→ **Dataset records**

==*==

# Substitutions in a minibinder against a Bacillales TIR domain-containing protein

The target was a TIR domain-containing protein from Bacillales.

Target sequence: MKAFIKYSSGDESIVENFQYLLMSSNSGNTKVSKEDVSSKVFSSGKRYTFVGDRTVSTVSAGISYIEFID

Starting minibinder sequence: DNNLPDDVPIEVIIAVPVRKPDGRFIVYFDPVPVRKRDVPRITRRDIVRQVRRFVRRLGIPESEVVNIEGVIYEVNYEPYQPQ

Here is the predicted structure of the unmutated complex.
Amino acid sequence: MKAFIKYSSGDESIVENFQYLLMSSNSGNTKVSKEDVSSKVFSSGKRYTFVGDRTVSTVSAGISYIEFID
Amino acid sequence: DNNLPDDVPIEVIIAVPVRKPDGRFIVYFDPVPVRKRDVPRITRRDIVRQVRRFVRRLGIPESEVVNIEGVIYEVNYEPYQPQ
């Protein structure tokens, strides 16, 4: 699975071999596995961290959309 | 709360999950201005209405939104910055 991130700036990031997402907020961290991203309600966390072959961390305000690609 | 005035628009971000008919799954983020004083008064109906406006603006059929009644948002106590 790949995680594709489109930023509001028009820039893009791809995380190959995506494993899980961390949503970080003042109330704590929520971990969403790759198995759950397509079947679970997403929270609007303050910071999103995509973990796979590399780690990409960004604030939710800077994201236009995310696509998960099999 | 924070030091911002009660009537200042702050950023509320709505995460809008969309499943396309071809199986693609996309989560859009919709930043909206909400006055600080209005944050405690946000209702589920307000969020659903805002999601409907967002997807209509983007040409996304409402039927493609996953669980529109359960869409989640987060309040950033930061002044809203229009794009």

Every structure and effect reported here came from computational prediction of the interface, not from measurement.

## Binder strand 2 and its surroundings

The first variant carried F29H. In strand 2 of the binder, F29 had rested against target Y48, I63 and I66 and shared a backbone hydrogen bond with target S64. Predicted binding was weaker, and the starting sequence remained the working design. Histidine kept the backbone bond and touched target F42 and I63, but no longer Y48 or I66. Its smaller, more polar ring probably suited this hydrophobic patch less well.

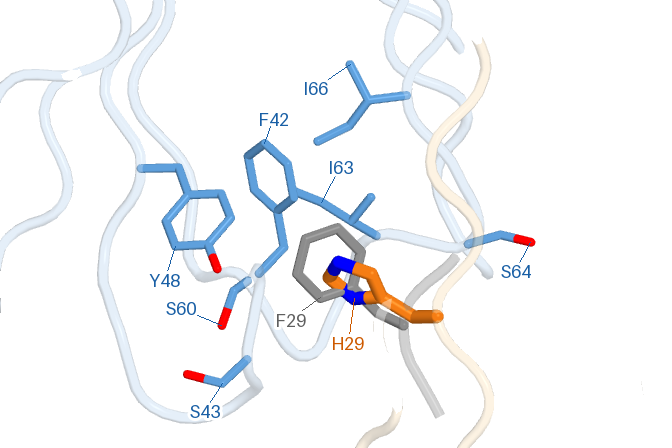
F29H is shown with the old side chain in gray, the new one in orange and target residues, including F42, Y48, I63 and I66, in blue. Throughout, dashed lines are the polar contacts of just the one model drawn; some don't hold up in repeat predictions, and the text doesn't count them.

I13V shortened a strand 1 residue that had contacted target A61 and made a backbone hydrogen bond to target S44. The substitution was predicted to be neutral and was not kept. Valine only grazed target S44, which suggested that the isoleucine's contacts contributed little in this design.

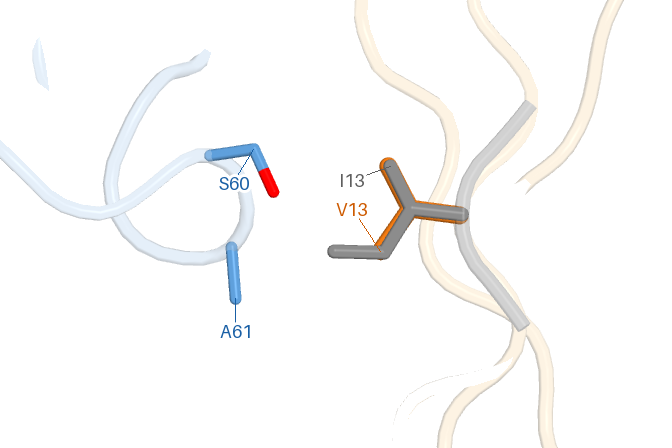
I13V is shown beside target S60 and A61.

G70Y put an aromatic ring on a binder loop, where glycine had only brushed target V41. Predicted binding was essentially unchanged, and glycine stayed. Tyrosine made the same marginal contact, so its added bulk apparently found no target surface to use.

==*==

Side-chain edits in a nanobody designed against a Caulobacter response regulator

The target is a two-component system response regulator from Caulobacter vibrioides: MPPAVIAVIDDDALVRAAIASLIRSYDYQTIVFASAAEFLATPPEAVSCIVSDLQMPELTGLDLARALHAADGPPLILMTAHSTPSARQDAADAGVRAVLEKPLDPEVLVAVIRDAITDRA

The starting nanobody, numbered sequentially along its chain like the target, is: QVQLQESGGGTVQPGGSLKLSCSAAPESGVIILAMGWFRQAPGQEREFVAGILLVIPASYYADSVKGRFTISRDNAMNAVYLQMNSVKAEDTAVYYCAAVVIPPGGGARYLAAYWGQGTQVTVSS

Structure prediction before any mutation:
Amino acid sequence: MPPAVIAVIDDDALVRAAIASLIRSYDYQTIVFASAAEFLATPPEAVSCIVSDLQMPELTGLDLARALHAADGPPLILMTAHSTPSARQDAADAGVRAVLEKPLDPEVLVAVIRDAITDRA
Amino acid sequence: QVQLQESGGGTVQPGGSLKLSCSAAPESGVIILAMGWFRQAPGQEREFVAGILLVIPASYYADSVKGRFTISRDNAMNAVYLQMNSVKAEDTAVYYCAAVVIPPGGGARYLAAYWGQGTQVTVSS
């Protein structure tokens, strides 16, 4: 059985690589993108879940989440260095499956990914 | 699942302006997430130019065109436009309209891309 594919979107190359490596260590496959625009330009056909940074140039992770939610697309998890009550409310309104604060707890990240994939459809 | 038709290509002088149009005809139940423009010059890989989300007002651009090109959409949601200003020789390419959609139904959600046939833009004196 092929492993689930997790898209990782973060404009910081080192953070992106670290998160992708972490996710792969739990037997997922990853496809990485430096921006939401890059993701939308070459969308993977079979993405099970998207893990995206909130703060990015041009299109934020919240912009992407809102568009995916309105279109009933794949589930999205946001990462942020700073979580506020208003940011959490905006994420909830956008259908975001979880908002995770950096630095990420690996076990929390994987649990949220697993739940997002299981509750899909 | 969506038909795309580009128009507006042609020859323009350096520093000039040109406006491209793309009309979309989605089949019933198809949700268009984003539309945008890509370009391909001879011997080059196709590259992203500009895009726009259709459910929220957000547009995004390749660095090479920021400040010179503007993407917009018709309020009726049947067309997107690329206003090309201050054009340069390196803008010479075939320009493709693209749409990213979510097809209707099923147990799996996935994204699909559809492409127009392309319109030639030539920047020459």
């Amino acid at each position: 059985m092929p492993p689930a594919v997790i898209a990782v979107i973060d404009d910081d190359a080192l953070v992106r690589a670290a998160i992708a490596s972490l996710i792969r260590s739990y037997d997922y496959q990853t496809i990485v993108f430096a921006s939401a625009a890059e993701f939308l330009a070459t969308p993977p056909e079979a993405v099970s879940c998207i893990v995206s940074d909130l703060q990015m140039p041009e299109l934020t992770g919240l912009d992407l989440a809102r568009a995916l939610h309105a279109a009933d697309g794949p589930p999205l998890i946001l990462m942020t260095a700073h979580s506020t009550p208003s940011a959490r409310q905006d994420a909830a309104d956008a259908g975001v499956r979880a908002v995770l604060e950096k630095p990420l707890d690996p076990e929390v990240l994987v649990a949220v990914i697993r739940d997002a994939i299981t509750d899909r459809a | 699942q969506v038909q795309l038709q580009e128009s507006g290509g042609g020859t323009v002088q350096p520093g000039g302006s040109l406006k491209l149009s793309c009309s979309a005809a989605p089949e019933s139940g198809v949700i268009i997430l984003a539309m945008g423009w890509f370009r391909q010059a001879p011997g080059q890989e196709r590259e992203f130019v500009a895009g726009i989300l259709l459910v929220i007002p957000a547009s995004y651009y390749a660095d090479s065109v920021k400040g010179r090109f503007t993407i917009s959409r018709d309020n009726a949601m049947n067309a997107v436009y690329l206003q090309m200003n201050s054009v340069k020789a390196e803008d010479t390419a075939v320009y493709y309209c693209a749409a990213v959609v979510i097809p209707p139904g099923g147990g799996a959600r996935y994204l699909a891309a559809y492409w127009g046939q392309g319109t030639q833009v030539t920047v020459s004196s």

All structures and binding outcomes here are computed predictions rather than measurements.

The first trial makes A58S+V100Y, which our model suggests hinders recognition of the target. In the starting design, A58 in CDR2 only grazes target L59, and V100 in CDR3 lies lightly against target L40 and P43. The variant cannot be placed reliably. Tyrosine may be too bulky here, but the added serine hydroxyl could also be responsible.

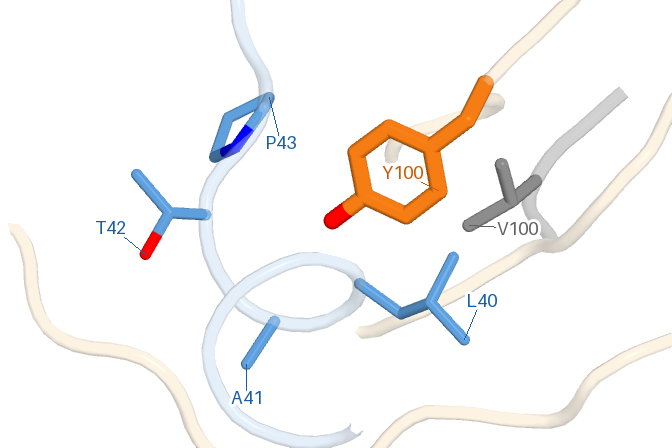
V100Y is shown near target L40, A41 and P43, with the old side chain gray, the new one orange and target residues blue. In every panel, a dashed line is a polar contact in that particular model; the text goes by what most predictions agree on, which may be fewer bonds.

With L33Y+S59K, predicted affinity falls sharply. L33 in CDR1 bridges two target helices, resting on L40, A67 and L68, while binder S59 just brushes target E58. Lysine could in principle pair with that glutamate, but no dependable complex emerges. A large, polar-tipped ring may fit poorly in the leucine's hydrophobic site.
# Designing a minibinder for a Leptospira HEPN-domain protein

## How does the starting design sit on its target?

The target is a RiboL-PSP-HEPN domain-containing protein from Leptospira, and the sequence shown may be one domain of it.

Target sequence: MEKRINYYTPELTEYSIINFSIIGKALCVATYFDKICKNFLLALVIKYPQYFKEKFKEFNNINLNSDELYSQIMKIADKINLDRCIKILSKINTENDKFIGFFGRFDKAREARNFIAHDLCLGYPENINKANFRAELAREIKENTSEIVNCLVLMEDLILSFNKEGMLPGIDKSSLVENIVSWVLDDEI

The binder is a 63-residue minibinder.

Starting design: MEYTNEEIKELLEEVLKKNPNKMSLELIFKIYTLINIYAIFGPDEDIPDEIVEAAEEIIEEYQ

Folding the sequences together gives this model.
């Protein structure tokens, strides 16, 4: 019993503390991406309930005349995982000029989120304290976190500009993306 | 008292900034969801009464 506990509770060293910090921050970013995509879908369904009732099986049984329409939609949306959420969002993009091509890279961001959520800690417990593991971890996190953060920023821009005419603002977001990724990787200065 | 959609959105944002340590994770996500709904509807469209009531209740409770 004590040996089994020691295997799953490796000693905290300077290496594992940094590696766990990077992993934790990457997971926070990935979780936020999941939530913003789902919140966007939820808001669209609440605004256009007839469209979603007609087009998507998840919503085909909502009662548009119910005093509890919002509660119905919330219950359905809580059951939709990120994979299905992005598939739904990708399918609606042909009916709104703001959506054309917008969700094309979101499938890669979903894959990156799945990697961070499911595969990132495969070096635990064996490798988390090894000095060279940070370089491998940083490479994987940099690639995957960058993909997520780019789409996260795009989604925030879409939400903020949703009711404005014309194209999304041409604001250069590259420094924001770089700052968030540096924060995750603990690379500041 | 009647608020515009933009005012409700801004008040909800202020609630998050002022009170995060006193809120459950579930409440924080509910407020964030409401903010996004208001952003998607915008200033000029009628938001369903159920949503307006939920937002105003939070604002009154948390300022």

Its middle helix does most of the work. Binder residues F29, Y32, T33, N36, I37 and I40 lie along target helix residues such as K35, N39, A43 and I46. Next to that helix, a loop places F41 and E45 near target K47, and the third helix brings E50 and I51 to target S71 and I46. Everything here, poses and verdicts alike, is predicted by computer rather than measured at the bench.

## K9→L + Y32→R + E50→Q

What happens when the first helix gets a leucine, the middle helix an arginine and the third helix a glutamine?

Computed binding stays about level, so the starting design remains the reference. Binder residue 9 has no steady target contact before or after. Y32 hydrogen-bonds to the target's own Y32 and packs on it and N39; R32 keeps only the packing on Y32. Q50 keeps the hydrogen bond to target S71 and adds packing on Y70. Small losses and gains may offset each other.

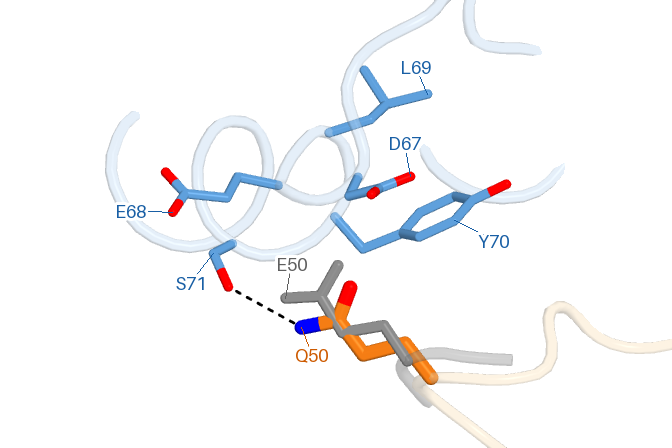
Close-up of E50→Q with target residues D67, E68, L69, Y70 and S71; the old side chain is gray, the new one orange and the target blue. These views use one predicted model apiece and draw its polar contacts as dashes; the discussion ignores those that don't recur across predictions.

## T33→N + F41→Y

==*==

→ **PROBLEM DESCRIPTION**
Only the lines above starting with the one with "I13V is shown beside target S60 and A61." and going through the one with "G70Y put an" are to be copied, word for word and with both ends kept.

→ **ANSWER SPACE**
I13V is shown beside target S60 and A61.

G70Y put an aromatic ring on a binder loop, where glycine had only brushed target V41. Predicted binding was essentially unchanged, and glycine stayed. Tyrosine made the same marginal contact, so its added bulk apparently found no target surface to use.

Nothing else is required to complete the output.